Would you print every entry below exactly as written, omitting the images?

### Data in this exercise
|---|

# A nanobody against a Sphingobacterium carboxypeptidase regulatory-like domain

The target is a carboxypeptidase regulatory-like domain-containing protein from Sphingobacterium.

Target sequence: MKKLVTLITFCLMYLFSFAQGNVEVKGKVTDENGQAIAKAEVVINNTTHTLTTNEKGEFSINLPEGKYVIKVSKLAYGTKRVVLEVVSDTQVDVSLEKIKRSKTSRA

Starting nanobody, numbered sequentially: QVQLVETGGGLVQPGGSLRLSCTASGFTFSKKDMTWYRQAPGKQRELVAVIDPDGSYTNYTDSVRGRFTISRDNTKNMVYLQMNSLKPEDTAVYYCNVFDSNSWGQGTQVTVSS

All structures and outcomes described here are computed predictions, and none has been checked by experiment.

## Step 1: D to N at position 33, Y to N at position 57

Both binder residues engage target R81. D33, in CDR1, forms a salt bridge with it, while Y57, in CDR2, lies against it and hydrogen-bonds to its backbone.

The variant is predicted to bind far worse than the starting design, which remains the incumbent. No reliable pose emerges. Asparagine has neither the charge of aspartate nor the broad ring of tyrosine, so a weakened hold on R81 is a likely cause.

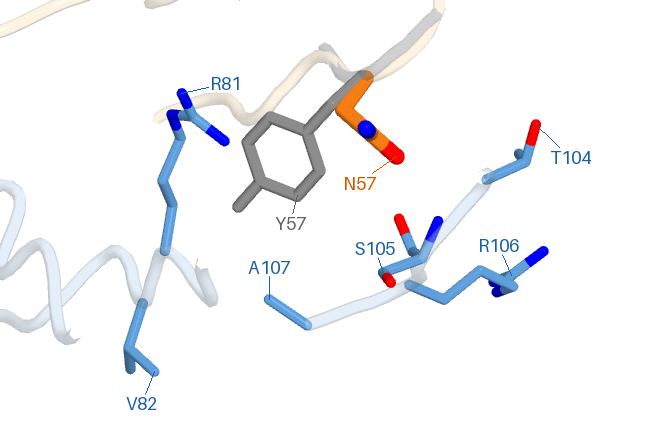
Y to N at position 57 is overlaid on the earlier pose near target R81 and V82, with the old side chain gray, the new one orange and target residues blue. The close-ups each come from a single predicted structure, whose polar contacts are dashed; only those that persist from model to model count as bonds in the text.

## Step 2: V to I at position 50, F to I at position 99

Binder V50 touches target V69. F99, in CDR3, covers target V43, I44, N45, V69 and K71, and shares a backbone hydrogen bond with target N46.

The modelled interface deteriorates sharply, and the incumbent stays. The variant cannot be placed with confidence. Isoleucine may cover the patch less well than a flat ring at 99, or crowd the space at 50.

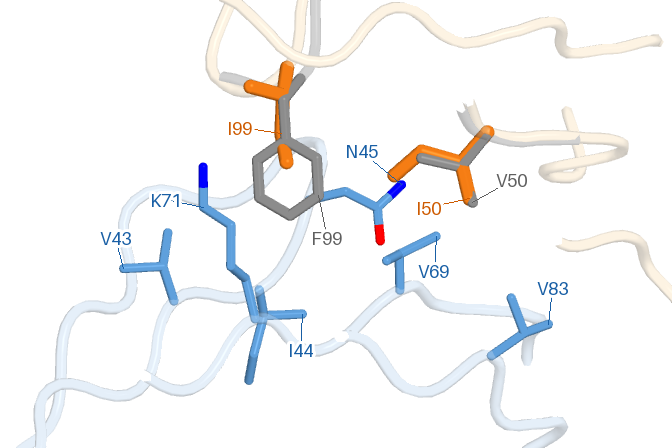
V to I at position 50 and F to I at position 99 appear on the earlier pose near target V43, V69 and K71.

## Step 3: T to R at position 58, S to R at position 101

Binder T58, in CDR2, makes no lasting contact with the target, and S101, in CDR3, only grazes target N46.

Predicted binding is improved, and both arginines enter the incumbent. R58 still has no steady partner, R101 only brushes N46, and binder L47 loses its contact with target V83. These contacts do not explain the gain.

|---|

### Reply to the task
# A nanobody against a Sphingobacterium carboxypeptidase regulatory-like domain

The target is a carboxypeptidase regulatory-like domain-containing protein from Sphingobacterium.

Target sequence: MKKLVTLITFCLMYLFSFAQGNVEVKGKVTDENGQAIAKAEVVINNTTHTLTTNEKGEFSINLPEGKYVIKVSKLAYGTKRVVLEVVSDTQVDVSLEKIKRSKTSRA

Starting nanobody, numbered sequentially: QVQLVETGGGLVQPGGSLRLSCTASGFTFSKKDMTWYRQAPGKQRELVAVIDPDGSYTNYTDSVRGRFTISRDNTKNMVYLQMNSLKPEDTAVYYCNVFDSNSWGQGTQVTVSS

All structures and outcomes described here are computed predictions, and none has been checked by experiment.

## Step 1: D to N at position 33, Y to N at position 57

Both binder residues engage target R81. D33, in CDR1, forms a salt bridge with it, while Y57, in CDR2, lies against it and hydrogen-bonds to its backbone.

The variant is predicted to bind far worse than the starting design, which remains the incumbent. No reliable pose emerges. Asparagine has neither the charge of aspartate nor the broad ring of tyrosine, so a weakened hold on R81 is a likely cause.

Y to N at position 57 is overlaid on the earlier pose near target R81 and V82, with the old side chain gray, the new one orange and target residues blue. The close-ups each come from a single predicted structure, whose polar contacts are dashed; only those that persist from model to model count as bonds in the text.

## Step 2: V to I at position 50, F to I at position 99

Binder V50 touches target V69. F99, in CDR3, covers target V43, I44, N45, V69 and K71, and shares a backbone hydrogen bond with target N46.

The modelled interface deteriorates sharply, and the incumbent stays. The variant cannot be placed with confidence. Isoleucine may cover the patch less well than a flat ring at 99, or crowd the space at 50.

V to I at position 50 and F to I at position 99 appear on the earlier pose near target V43, V69 and K71.

## Step 3: T to R at position 58, S to R at position 101

Binder T58, in CDR2, makes no lasting contact with the target, and S101, in CDR3, only grazes target N46.

Predicted binding is improved, and both arginines enter the incumbent. R58 still has no steady partner, R101 only brushes N46, and binder L47 loses its contact with target V83. These contacts do not explain the gain.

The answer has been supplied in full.